***** Extracted entries *****

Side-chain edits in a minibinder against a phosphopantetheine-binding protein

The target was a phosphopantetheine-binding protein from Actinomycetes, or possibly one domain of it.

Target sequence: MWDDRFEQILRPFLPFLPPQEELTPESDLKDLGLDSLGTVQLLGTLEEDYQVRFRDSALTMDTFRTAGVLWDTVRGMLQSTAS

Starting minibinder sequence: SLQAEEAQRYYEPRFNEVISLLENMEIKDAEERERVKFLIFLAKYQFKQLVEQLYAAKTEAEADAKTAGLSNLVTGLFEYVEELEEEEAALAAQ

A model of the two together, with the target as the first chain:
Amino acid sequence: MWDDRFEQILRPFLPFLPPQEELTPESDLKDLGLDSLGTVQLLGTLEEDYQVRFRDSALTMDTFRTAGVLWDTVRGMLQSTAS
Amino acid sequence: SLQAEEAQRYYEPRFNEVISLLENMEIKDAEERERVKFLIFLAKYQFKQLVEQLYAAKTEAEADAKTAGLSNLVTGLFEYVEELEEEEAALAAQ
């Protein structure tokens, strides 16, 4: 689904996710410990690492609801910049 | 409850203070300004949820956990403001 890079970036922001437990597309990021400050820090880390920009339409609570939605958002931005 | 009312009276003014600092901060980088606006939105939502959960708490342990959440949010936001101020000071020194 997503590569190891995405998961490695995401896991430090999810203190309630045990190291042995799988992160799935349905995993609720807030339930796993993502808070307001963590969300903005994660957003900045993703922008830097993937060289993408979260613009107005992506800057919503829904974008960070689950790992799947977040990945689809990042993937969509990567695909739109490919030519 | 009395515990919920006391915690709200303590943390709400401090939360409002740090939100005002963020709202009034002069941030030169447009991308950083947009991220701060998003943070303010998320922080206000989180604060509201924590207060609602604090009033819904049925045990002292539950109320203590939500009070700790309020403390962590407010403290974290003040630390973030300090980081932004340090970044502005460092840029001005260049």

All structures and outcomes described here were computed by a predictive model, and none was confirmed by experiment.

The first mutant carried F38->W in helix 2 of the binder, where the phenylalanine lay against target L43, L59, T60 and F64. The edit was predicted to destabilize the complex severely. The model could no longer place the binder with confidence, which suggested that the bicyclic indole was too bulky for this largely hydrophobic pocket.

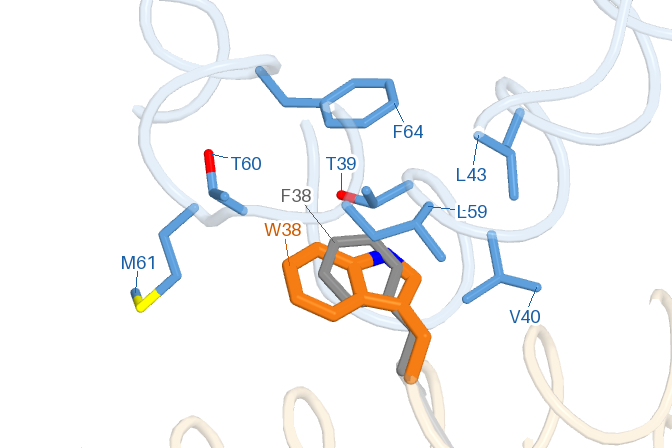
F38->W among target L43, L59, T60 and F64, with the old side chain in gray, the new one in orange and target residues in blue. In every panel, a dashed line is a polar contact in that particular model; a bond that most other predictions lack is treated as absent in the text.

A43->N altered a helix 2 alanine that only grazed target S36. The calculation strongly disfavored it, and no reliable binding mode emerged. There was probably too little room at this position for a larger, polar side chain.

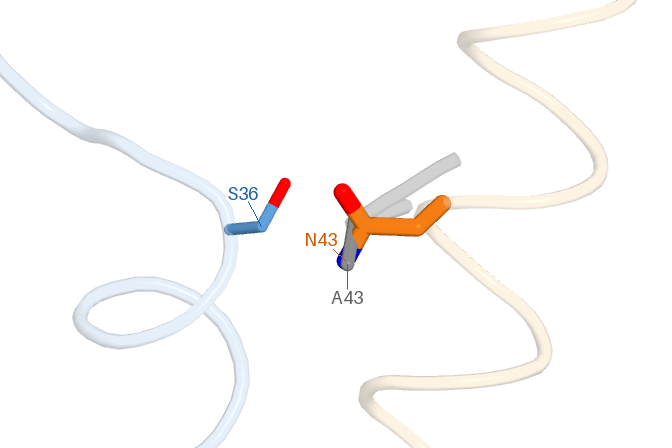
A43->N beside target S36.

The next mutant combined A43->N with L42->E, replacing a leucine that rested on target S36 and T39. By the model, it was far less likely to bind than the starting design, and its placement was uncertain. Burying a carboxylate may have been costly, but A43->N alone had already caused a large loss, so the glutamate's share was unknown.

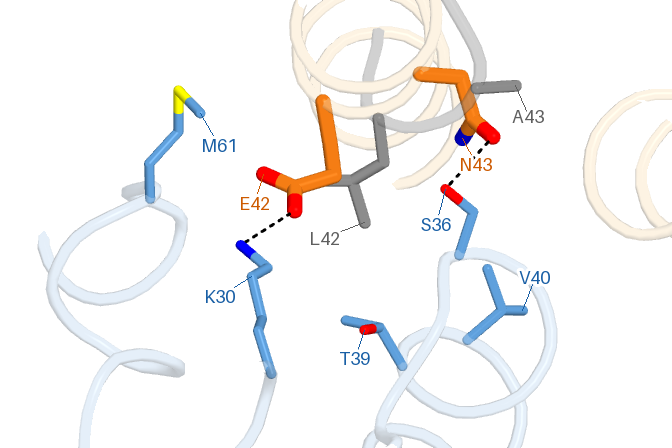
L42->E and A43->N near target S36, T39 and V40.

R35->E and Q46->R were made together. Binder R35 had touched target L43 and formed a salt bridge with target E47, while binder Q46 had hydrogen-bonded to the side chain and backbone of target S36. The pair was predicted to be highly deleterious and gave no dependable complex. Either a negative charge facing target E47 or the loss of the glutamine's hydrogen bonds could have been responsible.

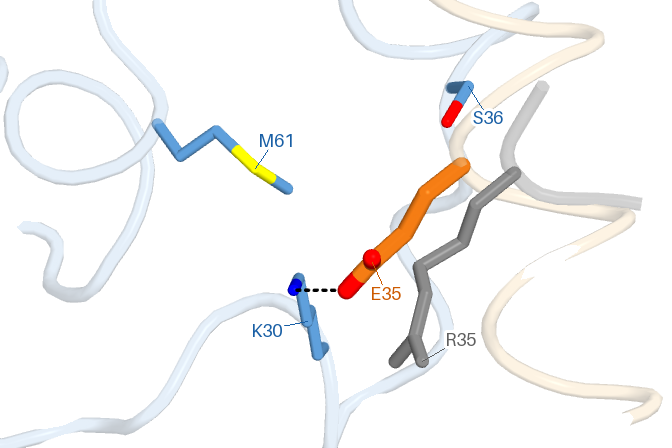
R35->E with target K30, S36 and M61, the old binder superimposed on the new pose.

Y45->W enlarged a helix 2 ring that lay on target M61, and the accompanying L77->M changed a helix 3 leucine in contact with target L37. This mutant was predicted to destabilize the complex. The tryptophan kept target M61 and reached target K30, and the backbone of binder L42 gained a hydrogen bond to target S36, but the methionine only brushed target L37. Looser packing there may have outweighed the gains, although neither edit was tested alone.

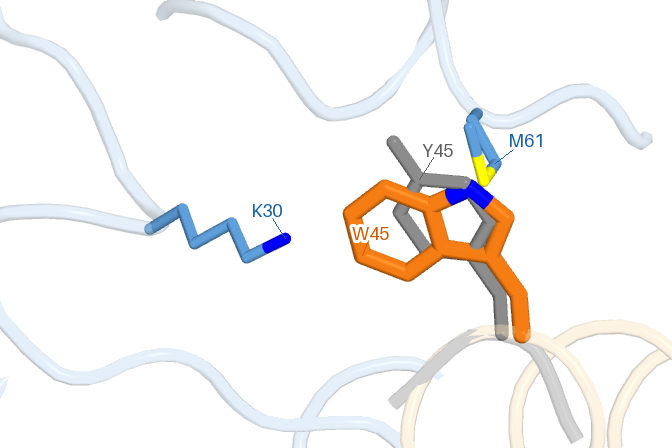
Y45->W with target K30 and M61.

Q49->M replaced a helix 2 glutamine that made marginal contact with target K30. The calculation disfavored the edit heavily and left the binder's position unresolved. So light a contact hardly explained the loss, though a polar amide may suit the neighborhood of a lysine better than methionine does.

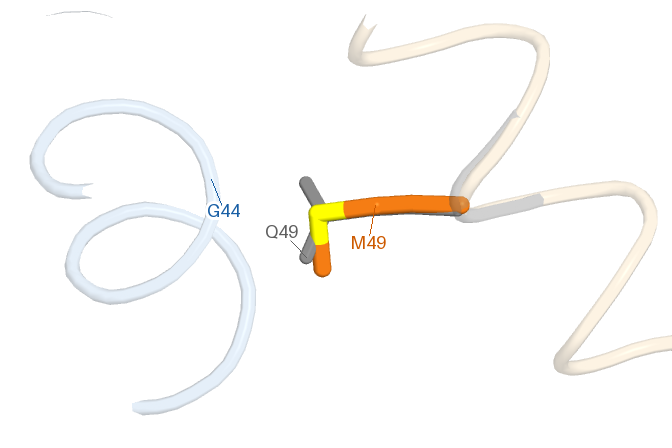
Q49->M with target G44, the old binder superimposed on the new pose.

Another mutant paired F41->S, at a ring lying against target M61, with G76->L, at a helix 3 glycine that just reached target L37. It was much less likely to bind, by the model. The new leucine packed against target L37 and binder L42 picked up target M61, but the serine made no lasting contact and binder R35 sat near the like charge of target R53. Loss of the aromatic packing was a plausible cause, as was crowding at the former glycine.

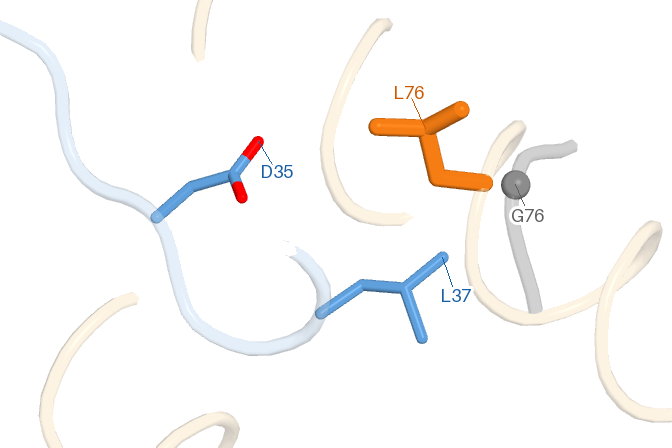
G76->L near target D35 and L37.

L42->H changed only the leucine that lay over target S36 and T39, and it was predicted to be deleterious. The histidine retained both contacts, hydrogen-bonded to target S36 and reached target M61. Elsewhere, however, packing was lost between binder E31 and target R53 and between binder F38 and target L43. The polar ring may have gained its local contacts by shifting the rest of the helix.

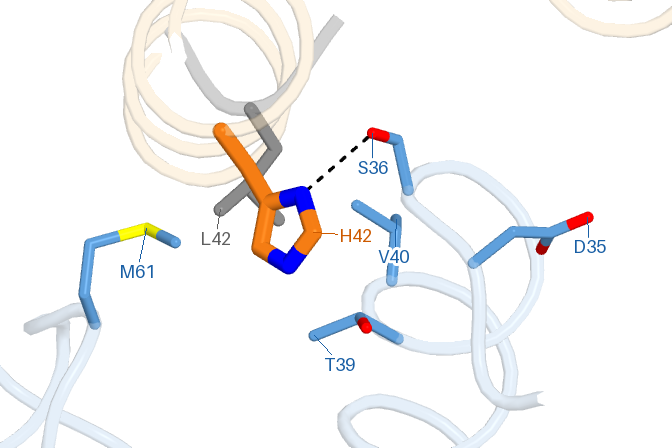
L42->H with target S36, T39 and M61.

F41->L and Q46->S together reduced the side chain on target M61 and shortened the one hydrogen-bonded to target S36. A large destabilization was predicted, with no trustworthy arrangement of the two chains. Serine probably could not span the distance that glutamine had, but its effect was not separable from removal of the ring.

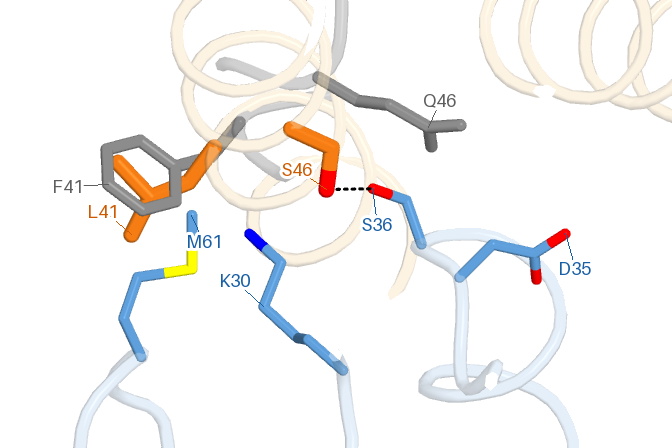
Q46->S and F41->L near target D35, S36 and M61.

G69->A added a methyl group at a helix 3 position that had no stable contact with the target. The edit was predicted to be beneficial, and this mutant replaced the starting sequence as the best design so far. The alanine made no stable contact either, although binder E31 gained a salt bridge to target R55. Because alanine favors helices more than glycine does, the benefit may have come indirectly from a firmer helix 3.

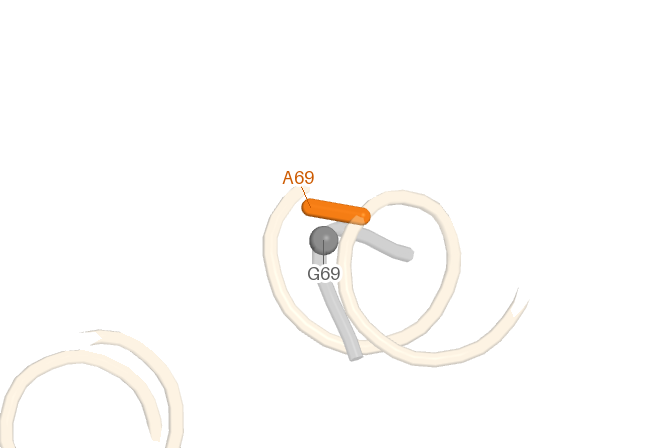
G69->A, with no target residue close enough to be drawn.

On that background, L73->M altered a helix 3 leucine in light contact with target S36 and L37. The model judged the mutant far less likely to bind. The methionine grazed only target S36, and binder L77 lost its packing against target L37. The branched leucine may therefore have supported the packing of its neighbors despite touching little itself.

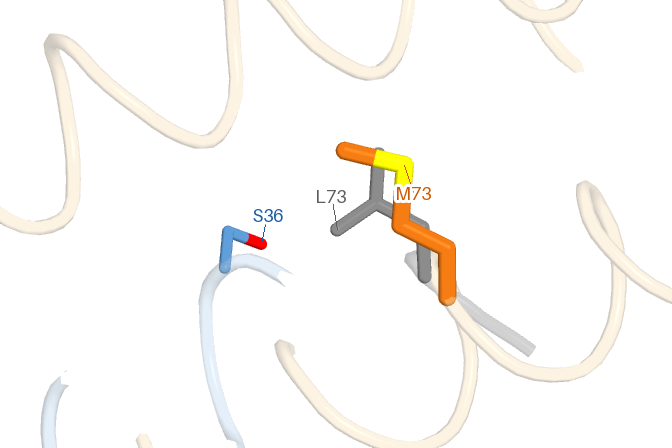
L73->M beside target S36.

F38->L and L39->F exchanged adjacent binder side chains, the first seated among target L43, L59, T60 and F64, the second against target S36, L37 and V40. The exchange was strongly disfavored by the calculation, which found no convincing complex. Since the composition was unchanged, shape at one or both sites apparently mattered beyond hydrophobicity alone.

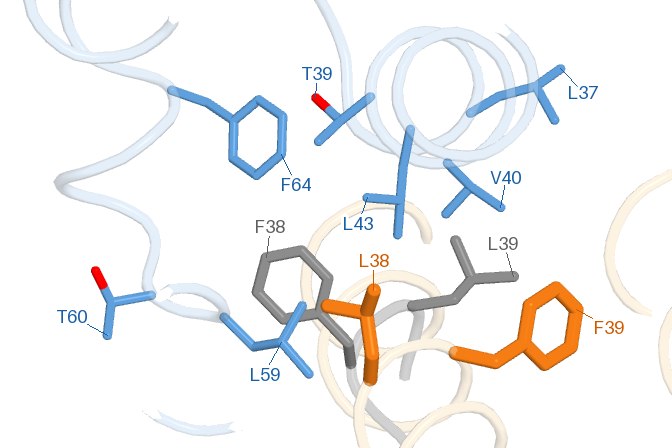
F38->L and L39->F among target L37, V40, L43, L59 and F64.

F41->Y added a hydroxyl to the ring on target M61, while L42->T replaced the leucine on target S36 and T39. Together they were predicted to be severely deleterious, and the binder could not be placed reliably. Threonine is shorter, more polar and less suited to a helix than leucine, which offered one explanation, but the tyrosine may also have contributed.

*****

Exercise details — The expected result is every record above, word for word, with no pictures in it.

Solved problem —
Side-chain edits in a minibinder against a phosphopantetheine-binding protein

The target was a phosphopantetheine-binding protein from Actinomycetes, or possibly one domain of it.

Target sequence: MWDDRFEQILRPFLPFLPPQEELTPESDLKDLGLDSLGTVQLLGTLEEDYQVRFRDSALTMDTFRTAGVLWDTVRGMLQSTAS

Starting minibinder sequence: SLQAEEAQRYYEPRFNEVISLLENMEIKDAEERERVKFLIFLAKYQFKQLVEQLYAAKTEAEADAKTAGLSNLVTGLFEYVEELEEEEAALAAQ

A model of the two together, with the target as the first chain:
Amino acid sequence: MWDDRFEQILRPFLPFLPPQEELTPESDLKDLGLDSLGTVQLLGTLEEDYQVRFRDSALTMDTFRTAGVLWDTVRGMLQSTAS
Amino acid sequence: SLQAEEAQRYYEPRFNEVISLLENMEIKDAEERERVKFLIFLAKYQFKQLVEQLYAAKTEAEADAKTAGLSNLVTGLFEYVEELEEEEAALAAQ
């Protein structure tokens, strides 16, 4: 689904996710410990690492609801910049 | 409850203070300004949820956990403001 890079970036922001437990597309990021400050820090880390920009339409609570939605958002931005 | 009312009276003014600092901060980088606006939105939502959960708490342990959440949010936001101020000071020194 997503590569190891995405998961490695995401896991430090999810203190309630045990190291042995799988992160799935349905995993609720807030339930796993993502808070307001963590969300903005994660957003900045993703922008830097993937060289993408979260613009107005992506800057919503829904974008960070689950790992799947977040990945689809990042993937969509990567695909739109490919030519 | 009395515990919920006391915690709200303590943390709400401090939360409002740090939100005002963020709202009034002069941030030169447009991308950083947009991220701060998003943070303010998320922080206000989180604060509201924590207060609602604090009033819904049925045990002292539950109320203590939500009070700790309020403390962590407010403290974290003040630390973030300090980081932004340090970044502005460092840029001005260049």

All structures and outcomes described here were computed by a predictive model, and none was confirmed by experiment.

The first mutant carried F38->W in helix 2 of the binder, where the phenylalanine lay against target L43, L59, T60 and F64. The edit was predicted to destabilize the complex severely. The model could no longer place the binder with confidence, which suggested that the bicyclic indole was too bulky for this largely hydrophobic pocket.

F38->W among target L43, L59, T60 and F64, with the old side chain in gray, the new one in orange and target residues in blue. In every panel, a dashed line is a polar contact in that particular model; a bond that most other predictions lack is treated as absent in the text.

A43->N altered a helix 2 alanine that only grazed target S36. The calculation strongly disfavored it, and no reliable binding mode emerged. There was probably too little room at this position for a larger, polar side chain.

A43->N beside target S36.

The next mutant combined A43->N with L42->E, replacing a leucine that rested on target S36 and T39. By the model, it was far less likely to bind than the starting design, and its placement was uncertain. Burying a carboxylate may have been costly, but A43->N alone had already caused a large loss, so the glutamate's share was unknown.

L42->E and A43->N near target S36, T39 and V40.

R35->E and Q46->R were made together. Binder R35 had touched target L43 and formed a salt bridge with target E47, while binder Q46 had hydrogen-bonded to the side chain and backbone of target S36. The pair was predicted to be highly deleterious and gave no dependable complex. Either a negative charge facing target E47 or the loss of the glutamine's hydrogen bonds could have been responsible.

R35->E with target K30, S36 and M61, the old binder superimposed on the new pose.

Y45->W enlarged a helix 2 ring that lay on target M61, and the accompanying L77->M changed a helix 3 leucine in contact with target L37. This mutant was predicted to destabilize the complex. The tryptophan kept target M61 and reached target K30, and the backbone of binder L42 gained a hydrogen bond to target S36, but the methionine only brushed target L37. Looser packing there may have outweighed the gains, although neither edit was tested alone.

Y45->W with target K30 and M61.

Q49->M replaced a helix 2 glutamine that made marginal contact with target K30. The calculation disfavored the edit heavily and left the binder's position unresolved. So light a contact hardly explained the loss, though a polar amide may suit the neighborhood of a lysine better than methionine does.

Q49->M with target G44, the old binder superimposed on the new pose.

Another mutant paired F41->S, at a ring lying against target M61, with G76->L, at a helix 3 glycine that just reached target L37. It was much less likely to bind, by the model. The new leucine packed against target L37 and binder L42 picked up target M61, but the serine made no lasting contact and binder R35 sat near the like charge of target R53. Loss of the aromatic packing was a plausible cause, as was crowding at the former glycine.

G76->L near target D35 and L37.

L42->H changed only the leucine that lay over target S36 and T39, and it was predicted to be deleterious. The histidine retained both contacts, hydrogen-bonded to target S36 and reached target M61. Elsewhere, however, packing was lost between binder E31 and target R53 and between binder F38 and target L43. The polar ring may have gained its local contacts by shifting the rest of the helix.

L42->H with target S36, T39 and M61.

F41->L and Q46->S together reduced the side chain on target M61 and shortened the one hydrogen-bonded to target S36. A large destabilization was predicted, with no trustworthy arrangement of the two chains. Serine probably could not span the distance that glutamine had, but its effect was not separable from removal of the ring.

Q46->S and F41->L near target D35, S36 and M61.

G69->A added a methyl group at a helix 3 position that had no stable contact with the target. The edit was predicted to be beneficial, and this mutant replaced the starting sequence as the best design so far. The alanine made no stable contact either, although binder E31 gained a salt bridge to target R55. Because alanine favors helices more than glycine does, the benefit may have come indirectly from a firmer helix 3.

G69->A, with no target residue close enough to be drawn.

On that background, L73->M altered a helix 3 leucine in light contact with target S36 and L37. The model judged the mutant far less likely to bind. The methionine grazed only target S36, and binder L77 lost its packing against target L37. The branched leucine may therefore have supported the packing of its neighbors despite touching little itself.

L73->M beside target S36.

F38->L and L39->F exchanged adjacent binder side chains, the first seated among target L43, L59, T60 and F64, the second against target S36, L37 and V40. The exchange was strongly disfavored by the calculation, which found no convincing complex. Since the composition was unchanged, shape at one or both sites apparently mattered beyond hydrophobicity alone.

F38->L and L39->F among target L37, V40, L43, L59 and F64.

F41->Y added a hydroxyl to the ring on target M61, while L42->T replaced the leucine on target S36 and T39. Together they were predicted to be severely deleterious, and the binder could not be placed reliably. Threonine is shorter, more polar and less suited to a helix than leucine, which offered one explanation, but the tyrosine may also have contributed.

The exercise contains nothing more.